| Exercise brief |
Below is a set of records. Please retype every one exactly.

Source data
* * * *

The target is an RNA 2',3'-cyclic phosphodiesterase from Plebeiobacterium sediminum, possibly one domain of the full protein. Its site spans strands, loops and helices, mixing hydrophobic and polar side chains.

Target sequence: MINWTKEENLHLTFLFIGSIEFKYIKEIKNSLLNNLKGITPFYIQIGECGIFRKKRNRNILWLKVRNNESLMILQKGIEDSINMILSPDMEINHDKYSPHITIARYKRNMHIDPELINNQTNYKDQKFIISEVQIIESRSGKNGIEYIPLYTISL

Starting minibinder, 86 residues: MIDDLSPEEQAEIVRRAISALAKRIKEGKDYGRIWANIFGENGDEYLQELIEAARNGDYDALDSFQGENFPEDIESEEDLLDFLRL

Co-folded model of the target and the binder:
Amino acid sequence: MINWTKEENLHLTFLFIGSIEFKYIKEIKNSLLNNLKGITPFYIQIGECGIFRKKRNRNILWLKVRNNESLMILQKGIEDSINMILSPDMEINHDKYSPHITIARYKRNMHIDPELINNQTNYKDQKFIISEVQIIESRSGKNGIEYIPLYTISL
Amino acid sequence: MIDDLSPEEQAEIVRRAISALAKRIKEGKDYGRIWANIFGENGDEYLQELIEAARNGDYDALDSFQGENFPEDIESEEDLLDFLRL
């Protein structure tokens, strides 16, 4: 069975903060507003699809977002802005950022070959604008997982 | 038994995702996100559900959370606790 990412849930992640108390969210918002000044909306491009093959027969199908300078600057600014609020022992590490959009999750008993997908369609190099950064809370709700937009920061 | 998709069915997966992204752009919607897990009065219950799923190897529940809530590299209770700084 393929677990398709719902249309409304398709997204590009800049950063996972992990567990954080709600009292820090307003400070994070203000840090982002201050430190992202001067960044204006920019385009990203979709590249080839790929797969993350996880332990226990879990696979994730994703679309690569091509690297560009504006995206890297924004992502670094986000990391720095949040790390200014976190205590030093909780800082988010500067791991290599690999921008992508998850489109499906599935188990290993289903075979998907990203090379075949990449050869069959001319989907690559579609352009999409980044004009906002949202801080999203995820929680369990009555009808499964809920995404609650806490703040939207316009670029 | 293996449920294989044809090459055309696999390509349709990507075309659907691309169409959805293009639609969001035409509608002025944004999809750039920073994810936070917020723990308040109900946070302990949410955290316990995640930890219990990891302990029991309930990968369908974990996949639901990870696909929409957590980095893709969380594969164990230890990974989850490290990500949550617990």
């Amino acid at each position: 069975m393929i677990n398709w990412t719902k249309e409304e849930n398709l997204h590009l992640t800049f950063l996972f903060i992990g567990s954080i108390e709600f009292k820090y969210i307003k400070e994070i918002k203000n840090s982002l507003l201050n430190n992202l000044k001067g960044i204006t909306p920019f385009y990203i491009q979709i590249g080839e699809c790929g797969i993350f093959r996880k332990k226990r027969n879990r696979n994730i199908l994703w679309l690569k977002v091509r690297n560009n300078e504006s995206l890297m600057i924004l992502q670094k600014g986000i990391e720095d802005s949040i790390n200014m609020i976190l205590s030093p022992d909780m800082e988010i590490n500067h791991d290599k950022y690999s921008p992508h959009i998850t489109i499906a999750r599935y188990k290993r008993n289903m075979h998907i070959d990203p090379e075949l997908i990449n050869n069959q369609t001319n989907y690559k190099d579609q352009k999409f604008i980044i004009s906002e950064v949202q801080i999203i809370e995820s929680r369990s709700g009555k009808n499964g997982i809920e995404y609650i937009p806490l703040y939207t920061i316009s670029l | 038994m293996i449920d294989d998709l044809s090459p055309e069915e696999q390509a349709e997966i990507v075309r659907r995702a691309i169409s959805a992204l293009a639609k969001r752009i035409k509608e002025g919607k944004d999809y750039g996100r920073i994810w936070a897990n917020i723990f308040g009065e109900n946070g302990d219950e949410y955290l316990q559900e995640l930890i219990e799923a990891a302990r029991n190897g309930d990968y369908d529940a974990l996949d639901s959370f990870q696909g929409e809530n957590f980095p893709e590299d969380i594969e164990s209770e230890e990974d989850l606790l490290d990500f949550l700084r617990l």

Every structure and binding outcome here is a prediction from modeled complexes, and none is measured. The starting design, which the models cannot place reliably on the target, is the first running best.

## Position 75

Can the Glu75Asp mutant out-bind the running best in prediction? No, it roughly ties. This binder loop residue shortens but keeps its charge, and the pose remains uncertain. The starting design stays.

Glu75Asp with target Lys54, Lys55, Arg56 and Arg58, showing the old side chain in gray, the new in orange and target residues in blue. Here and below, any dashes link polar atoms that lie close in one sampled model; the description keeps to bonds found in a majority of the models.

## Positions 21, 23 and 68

* * * *

| The completed task |
The target is an RNA 2',3'-cyclic phosphodiesterase from Plebeiobacterium sediminum, possibly one domain of the full protein. Its site spans strands, loops and helices, mixing hydrophobic and polar side chains.

Target sequence: MINWTKEENLHLTFLFIGSIEFKYIKEIKNSLLNNLKGITPFYIQIGECGIFRKKRNRNILWLKVRNNESLMILQKGIEDSINMILSPDMEINHDKYSPHITIARYKRNMHIDPELINNQTNYKDQKFIISEVQIIESRSGKNGIEYIPLYTISL

Starting minibinder, 86 residues: MIDDLSPEEQAEIVRRAISALAKRIKEGKDYGRIWANIFGENGDEYLQELIEAARNGDYDALDSFQGENFPEDIESEEDLLDFLRL

Co-folded model of the target and the binder:
Amino acid sequence: MINWTKEENLHLTFLFIGSIEFKYIKEIKNSLLNNLKGITPFYIQIGECGIFRKKRNRNILWLKVRNNESLMILQKGIEDSINMILSPDMEINHDKYSPHITIARYKRNMHIDPELINNQTNYKDQKFIISEVQIIESRSGKNGIEYIPLYTISL
Amino acid sequence: MIDDLSPEEQAEIVRRAISALAKRIKEGKDYGRIWANIFGENGDEYLQELIEAARNGDYDALDSFQGENFPEDIESEEDLLDFLRL
């Protein structure tokens, strides 16, 4: 069975903060507003699809977002802005950022070959604008997982 | 038994995702996100559900959370606790 990412849930992640108390969210918002000044909306491009093959027969199908300078600057600014609020022992590490959009999750008993997908369609190099950064809370709700937009920061 | 998709069915997966992204752009919607897990009065219950799923190897529940809530590299209770700084 393929677990398709719902249309409304398709997204590009800049950063996972992990567990954080709600009292820090307003400070994070203000840090982002201050430190992202001067960044204006920019385009990203979709590249080839790929797969993350996880332990226990879990696979994730994703679309690569091509690297560009504006995206890297924004992502670094986000990391720095949040790390200014976190205590030093909780800082988010500067791991290599690999921008992508998850489109499906599935188990290993289903075979998907990203090379075949990449050869069959001319989907690559579609352009999409980044004009906002949202801080999203995820929680369990009555009808499964809920995404609650806490703040939207316009670029 | 293996449920294989044809090459055309696999390509349709990507075309659907691309169409959805293009639609969001035409509608002025944004999809750039920073994810936070917020723990308040109900946070302990949410955290316990995640930890219990990891302990029991309930990968369908974990996949639901990870696909929409957590980095893709969380594969164990230890990974989850490290990500949550617990």
């Amino acid at each position: 069975m393929i677990n398709w990412t719902k249309e409304e849930n398709l997204h590009l992640t800049f950063l996972f903060i992990g567990s954080i108390e709600f009292k820090y969210i307003k400070e994070i918002k203000n840090s982002l507003l201050n430190n992202l000044k001067g960044i204006t909306p920019f385009y990203i491009q979709i590249g080839e699809c790929g797969i993350f093959r996880k332990k226990r027969n879990r696979n994730i199908l994703w679309l690569k977002v091509r690297n560009n300078e504006s995206l890297m600057i924004l992502q670094k600014g986000i990391e720095d802005s949040i790390n200014m609020i976190l205590s030093p022992d909780m800082e988010i590490n500067h791991d290599k950022y690999s921008p992508h959009i998850t489109i499906a999750r599935y188990k290993r008993n289903m075979h998907i070959d990203p090379e075949l997908i990449n050869n069959q369609t001319n989907y690559k190099d579609q352009k999409f604008i980044i004009s906002e950064v949202q801080i999203i809370e995820s929680r369990s709700g009555k009808n499964g997982i809920e995404y609650i937009p806490l703040y939207t920061i316009s670029l | 038994m293996i449920d294989d998709l044809s090459p055309e069915e696999q390509a349709e997966i990507v075309r659907r995702a691309i169409s959805a992204l293009a639609k969001r752009i035409k509608e002025g919607k944004d999809y750039g996100r920073i994810w936070a897990n917020i723990f308040g009065e109900n946070g302990d219950e949410y955290l316990q559900e995640l930890i219990e799923a990891a302990r029991n190897g309930d990968y369908d529940a974990l996949d639901s959370f990870q696909g929409e809530n957590f980095p893709e590299d969380i594969e164990s209770e230890e990974d989850l606790l490290d990500f949550l700084r617990l």

Every structure and binding outcome here is a prediction from modeled complexes, and none is measured. The starting design, which the models cannot place reliably on the target, is the first running best.

## Position 75

Can the Glu75Asp mutant out-bind the running best in prediction? No, it roughly ties. This binder loop residue shortens but keeps its charge, and the pose remains uncertain. The starting design stays.

Glu75Asp with target Lys54, Lys55, Arg56 and Arg58, showing the old side chain in gray, the new in orange and target residues in blue. Here and below, any dashes link polar atoms that lie close in one sampled model; the description keeps to bonds found in a majority of the models.

## Positions 21, 23 and 68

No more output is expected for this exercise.